Diet And Acne
When it comes to skincare, we often put so much attention on the outside that we forget about our insides. Once upon a time, a common acne myth was that French fries and chocolate were to be avoided at all costs if you wanted clear skin. Now we know those foods don’t necessarily cause acne, but some foods do have properties that can trigger breakouts. And overall diet plays a role in how our body functions, especially when it comes to our largest organ – our skin. While few experts believe diet is the primary cause of acne, these are a few pointers that could help you determine if your diet is affecting your acne disproportionately.
Acne is a condition that affects as many as 5.6 million Canadians, a number that accounts for close to 20% of the country’s population, while it affects 9.4% of the global population, putting it on the list of the top ten most prevalent diseases worldwide.

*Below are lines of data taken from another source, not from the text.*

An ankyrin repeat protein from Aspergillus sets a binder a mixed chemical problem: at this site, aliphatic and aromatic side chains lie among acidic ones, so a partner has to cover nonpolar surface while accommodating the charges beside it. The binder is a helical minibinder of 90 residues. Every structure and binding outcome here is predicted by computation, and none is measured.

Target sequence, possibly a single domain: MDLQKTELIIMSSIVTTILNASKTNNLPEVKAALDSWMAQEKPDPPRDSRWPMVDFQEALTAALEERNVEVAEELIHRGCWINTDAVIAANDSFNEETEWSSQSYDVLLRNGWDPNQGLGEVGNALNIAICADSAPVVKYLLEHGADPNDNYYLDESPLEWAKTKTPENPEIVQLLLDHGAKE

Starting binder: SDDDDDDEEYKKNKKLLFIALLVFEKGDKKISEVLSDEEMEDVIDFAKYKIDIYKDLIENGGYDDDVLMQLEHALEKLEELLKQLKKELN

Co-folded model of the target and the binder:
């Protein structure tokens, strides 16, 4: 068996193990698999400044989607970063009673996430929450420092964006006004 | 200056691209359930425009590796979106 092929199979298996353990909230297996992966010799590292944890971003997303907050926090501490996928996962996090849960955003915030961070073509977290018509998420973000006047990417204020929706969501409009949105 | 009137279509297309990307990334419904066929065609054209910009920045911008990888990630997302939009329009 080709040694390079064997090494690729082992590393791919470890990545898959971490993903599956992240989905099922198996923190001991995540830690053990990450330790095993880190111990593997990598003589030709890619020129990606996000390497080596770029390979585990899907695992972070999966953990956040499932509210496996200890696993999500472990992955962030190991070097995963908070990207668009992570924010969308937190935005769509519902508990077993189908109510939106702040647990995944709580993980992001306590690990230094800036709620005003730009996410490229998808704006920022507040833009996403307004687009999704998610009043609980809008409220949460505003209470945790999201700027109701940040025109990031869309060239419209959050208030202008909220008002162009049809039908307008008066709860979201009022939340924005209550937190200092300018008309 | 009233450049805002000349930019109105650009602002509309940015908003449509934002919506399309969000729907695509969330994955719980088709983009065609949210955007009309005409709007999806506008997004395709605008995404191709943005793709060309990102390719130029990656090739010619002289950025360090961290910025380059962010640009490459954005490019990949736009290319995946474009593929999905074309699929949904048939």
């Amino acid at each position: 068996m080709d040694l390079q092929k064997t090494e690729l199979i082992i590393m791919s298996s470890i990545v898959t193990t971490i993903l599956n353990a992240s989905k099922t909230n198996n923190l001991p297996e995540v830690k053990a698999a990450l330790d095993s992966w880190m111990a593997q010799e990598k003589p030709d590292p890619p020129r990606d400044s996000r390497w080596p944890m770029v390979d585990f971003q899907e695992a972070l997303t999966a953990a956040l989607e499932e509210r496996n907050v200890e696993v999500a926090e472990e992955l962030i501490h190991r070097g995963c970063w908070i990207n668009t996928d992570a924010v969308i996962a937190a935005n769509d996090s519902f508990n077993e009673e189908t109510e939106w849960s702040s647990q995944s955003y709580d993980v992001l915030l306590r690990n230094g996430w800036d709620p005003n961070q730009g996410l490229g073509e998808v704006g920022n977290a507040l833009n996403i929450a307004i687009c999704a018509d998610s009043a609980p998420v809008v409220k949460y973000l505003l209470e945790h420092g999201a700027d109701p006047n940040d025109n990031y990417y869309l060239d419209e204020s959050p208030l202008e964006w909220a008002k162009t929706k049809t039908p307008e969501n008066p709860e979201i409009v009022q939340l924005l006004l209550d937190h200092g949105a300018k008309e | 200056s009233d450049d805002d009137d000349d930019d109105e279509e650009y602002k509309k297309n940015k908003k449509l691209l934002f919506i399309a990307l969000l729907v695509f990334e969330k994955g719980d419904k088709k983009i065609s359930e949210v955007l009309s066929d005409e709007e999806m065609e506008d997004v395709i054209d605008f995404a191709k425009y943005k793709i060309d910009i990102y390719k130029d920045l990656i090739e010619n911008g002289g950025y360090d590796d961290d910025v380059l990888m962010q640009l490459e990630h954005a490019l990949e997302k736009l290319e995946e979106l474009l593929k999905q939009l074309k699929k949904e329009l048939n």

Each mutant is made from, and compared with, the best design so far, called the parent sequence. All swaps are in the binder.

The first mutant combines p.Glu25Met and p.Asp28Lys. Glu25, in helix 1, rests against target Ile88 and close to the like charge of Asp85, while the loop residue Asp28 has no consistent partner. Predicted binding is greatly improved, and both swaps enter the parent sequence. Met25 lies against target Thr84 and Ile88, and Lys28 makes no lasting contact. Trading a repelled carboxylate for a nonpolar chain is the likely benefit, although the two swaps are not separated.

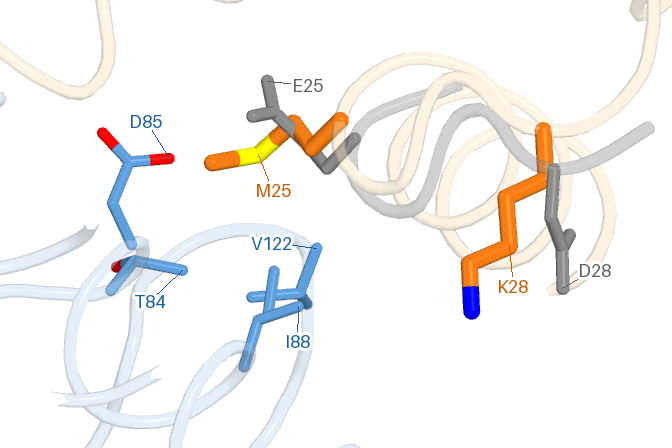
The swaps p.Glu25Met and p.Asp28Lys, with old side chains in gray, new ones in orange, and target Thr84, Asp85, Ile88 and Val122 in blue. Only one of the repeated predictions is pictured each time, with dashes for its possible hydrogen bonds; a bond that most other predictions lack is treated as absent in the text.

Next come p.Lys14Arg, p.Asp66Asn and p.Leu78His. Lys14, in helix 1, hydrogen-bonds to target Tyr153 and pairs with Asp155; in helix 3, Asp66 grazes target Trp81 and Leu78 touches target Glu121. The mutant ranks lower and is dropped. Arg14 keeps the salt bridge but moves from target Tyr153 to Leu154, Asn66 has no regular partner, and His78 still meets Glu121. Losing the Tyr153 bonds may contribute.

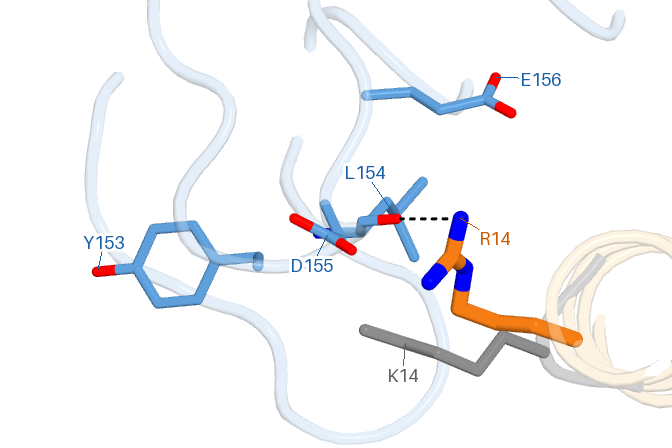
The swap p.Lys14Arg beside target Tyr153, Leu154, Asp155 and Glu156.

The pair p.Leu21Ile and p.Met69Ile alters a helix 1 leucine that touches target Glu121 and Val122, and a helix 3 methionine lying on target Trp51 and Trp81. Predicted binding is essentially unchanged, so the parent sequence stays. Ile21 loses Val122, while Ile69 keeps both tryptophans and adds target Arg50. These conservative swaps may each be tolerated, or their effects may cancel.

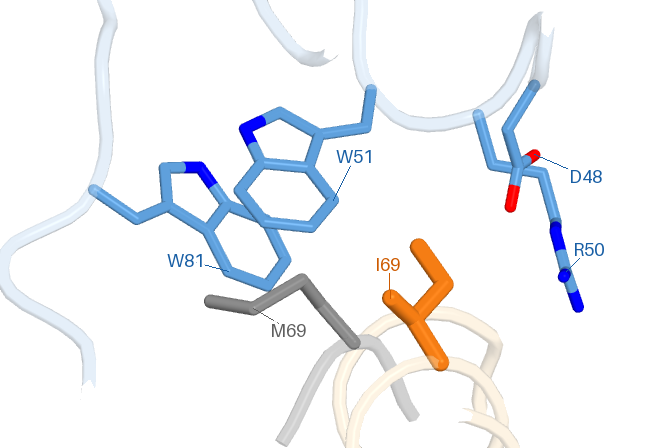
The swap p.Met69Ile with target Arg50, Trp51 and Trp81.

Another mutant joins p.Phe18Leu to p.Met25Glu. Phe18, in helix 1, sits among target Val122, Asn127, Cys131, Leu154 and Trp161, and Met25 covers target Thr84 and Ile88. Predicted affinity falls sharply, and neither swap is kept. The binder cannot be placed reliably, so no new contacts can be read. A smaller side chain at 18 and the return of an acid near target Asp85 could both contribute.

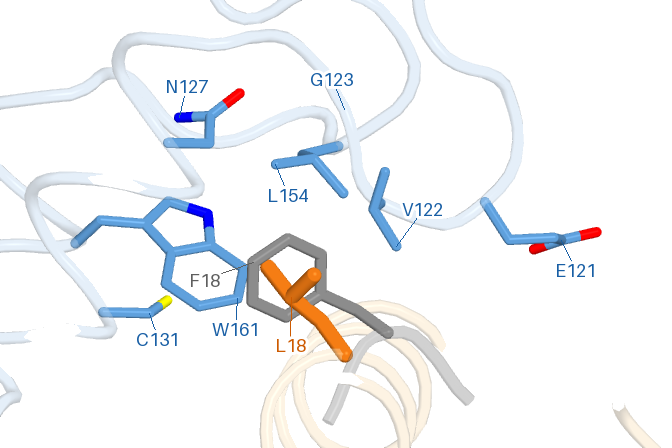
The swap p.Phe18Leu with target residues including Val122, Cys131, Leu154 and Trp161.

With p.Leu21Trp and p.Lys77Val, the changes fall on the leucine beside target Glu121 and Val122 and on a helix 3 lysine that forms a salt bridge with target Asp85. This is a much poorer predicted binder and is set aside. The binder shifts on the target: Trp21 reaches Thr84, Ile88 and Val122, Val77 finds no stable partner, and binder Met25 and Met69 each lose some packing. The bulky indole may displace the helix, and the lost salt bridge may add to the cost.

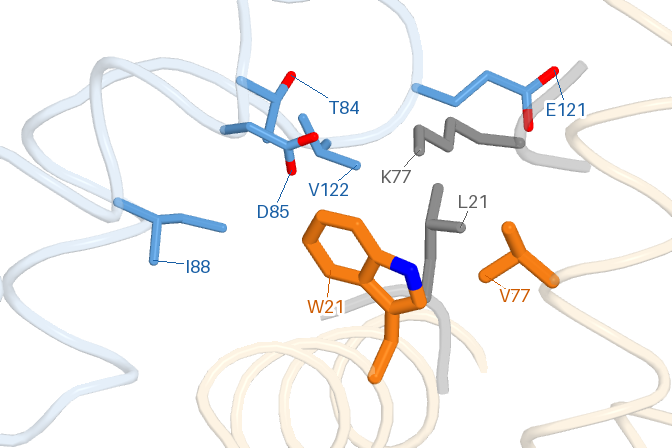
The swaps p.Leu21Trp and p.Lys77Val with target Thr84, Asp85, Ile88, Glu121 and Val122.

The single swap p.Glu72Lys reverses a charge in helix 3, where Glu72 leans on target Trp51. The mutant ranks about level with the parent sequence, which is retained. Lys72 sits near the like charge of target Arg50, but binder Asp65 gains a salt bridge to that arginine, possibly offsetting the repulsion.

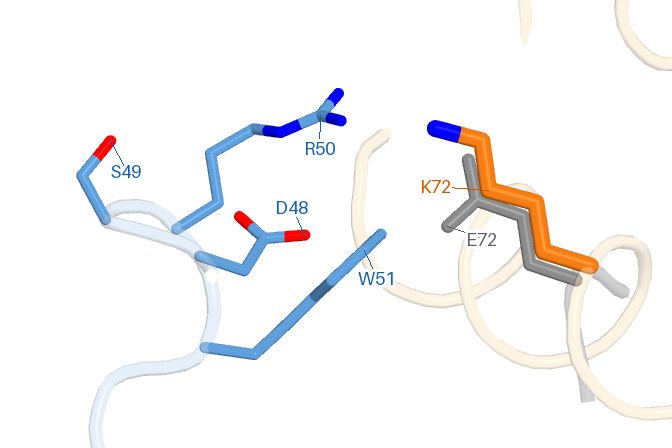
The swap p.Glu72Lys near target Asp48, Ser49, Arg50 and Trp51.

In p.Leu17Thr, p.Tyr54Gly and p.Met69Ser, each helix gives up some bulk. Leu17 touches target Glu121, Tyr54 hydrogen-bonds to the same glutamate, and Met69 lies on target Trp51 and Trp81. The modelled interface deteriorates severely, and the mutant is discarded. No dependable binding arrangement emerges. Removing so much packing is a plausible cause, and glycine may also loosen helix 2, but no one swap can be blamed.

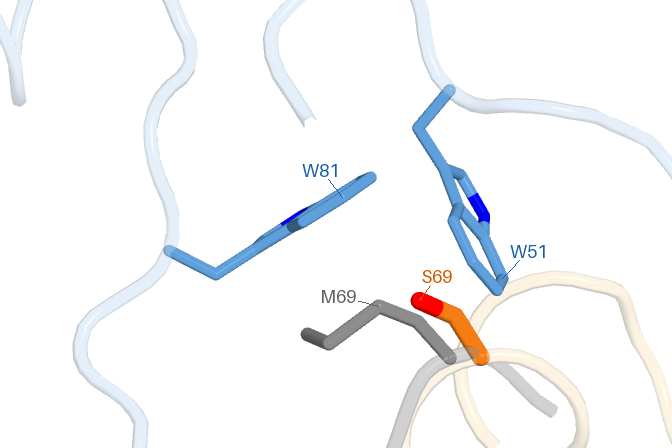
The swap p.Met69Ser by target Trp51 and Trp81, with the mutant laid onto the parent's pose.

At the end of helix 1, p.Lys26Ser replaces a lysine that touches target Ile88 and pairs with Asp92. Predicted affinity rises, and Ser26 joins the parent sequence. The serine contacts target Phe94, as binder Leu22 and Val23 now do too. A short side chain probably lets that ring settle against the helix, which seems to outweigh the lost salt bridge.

While acne can affect individuals of all ages and genders, it tends to be more prevalent in teenagers and young adults, with at least 80% of those with acne being between the ages of 12 and 24.
Along with age, there are several other contributing factors that can lead to the development of acne – including hormones, medication, and even your stress level. When hormones are the cause of acne, this is usually due to the increase of androgens – the hormone that occurs in boys and girls during puberty and results in enlarged sebaceous glands and the creation of more sebum. You can also develop hormonal changes as a result of pregnancy, while lower levels of androgens can also cause acne to worsen. Certain medications such as corticosteroids, lithium, and testosterone have also been known to cause or worsen acne. Corticosteroids are typically taken on a short-term basis, so once you stop this medication you will most likely notice that your acne problems decrease. However, it’s always important to discuss these medications with your physician and let them know if you happen to develop acne or noticing a worsening of your acne while on them, as well as let them know about any other side-effects you might be experiencing as a result of taking these or any other medications. In some cases it may simply be a matter of altering your dose (this is something you should never do on your own, however) or changing your medication all together. Stress has also been known to make acne worse, so it’s important that you avoid any known triggers in effort to prevent acne flare-ups.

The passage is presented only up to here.